* [WORK ITEM] The answer must be one number: how many lines of the records contain "predictions".

* [Stored data]

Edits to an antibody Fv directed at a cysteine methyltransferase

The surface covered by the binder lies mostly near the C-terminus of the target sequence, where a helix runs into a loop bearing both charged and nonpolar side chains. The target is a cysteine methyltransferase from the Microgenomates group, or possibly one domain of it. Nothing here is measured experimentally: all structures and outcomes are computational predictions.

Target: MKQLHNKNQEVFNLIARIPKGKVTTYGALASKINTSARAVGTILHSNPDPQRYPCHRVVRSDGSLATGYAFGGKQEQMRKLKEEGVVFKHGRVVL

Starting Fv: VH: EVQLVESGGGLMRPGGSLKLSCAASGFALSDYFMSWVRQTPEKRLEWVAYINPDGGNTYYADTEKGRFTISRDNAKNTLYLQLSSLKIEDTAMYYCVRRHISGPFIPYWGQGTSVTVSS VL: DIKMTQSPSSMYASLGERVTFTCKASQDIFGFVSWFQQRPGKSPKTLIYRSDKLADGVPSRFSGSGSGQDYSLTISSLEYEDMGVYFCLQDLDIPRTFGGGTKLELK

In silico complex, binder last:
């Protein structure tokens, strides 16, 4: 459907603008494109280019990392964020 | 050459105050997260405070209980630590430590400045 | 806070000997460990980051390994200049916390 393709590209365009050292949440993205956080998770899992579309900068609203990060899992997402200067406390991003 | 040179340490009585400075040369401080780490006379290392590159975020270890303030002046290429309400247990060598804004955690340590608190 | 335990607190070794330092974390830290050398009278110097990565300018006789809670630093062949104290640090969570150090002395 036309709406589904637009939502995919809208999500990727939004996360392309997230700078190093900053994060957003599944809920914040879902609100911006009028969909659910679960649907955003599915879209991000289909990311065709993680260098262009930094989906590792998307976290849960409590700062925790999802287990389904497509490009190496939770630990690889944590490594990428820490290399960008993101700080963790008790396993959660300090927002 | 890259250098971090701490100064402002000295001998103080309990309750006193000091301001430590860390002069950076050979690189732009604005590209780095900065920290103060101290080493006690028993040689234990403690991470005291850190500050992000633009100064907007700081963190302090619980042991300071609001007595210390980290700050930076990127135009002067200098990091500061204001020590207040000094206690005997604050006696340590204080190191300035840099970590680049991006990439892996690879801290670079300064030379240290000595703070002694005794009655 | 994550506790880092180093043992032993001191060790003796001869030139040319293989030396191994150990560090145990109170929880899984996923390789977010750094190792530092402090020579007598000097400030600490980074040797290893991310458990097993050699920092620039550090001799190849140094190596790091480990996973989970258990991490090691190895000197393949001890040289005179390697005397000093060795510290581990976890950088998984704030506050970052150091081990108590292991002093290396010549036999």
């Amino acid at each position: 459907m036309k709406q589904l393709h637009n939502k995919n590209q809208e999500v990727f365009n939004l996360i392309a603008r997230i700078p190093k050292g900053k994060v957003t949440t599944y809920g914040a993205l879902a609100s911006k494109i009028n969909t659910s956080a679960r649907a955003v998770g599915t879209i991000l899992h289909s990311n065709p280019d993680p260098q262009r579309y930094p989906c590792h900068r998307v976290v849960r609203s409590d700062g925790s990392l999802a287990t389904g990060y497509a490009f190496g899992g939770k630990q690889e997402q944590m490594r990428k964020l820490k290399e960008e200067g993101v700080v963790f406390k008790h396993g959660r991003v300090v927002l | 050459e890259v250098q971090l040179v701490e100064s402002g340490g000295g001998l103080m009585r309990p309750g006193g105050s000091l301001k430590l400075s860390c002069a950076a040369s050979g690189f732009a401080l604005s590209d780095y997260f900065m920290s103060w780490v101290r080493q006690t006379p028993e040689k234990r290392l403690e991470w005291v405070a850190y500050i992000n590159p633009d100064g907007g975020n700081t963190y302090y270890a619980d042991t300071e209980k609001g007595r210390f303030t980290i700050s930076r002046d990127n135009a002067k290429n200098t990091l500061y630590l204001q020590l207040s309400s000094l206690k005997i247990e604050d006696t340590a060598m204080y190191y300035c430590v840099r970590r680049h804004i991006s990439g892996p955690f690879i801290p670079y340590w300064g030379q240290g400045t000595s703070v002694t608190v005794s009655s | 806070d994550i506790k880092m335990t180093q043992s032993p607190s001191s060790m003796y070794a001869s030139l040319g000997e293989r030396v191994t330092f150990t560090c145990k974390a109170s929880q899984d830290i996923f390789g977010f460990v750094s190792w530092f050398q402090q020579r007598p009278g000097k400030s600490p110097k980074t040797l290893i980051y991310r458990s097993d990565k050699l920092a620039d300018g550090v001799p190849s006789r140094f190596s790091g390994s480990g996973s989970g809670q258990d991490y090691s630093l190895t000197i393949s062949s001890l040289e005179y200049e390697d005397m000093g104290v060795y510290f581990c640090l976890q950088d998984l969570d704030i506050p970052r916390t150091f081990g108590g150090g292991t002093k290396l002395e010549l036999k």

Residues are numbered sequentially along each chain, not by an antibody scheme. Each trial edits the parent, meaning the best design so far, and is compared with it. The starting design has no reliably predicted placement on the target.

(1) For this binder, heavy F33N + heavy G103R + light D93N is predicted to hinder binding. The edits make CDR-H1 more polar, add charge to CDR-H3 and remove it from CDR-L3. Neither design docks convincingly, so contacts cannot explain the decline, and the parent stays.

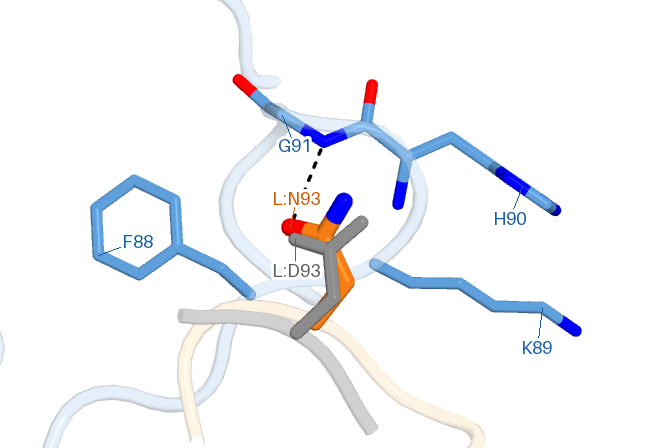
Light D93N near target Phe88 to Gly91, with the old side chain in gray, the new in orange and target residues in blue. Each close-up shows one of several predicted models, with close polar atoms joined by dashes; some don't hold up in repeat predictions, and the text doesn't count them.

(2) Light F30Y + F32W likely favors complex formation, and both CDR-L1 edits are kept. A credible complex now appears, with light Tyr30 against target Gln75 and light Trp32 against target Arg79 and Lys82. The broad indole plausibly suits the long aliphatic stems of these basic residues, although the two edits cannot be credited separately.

* [EXERCISE SOLUTION] 2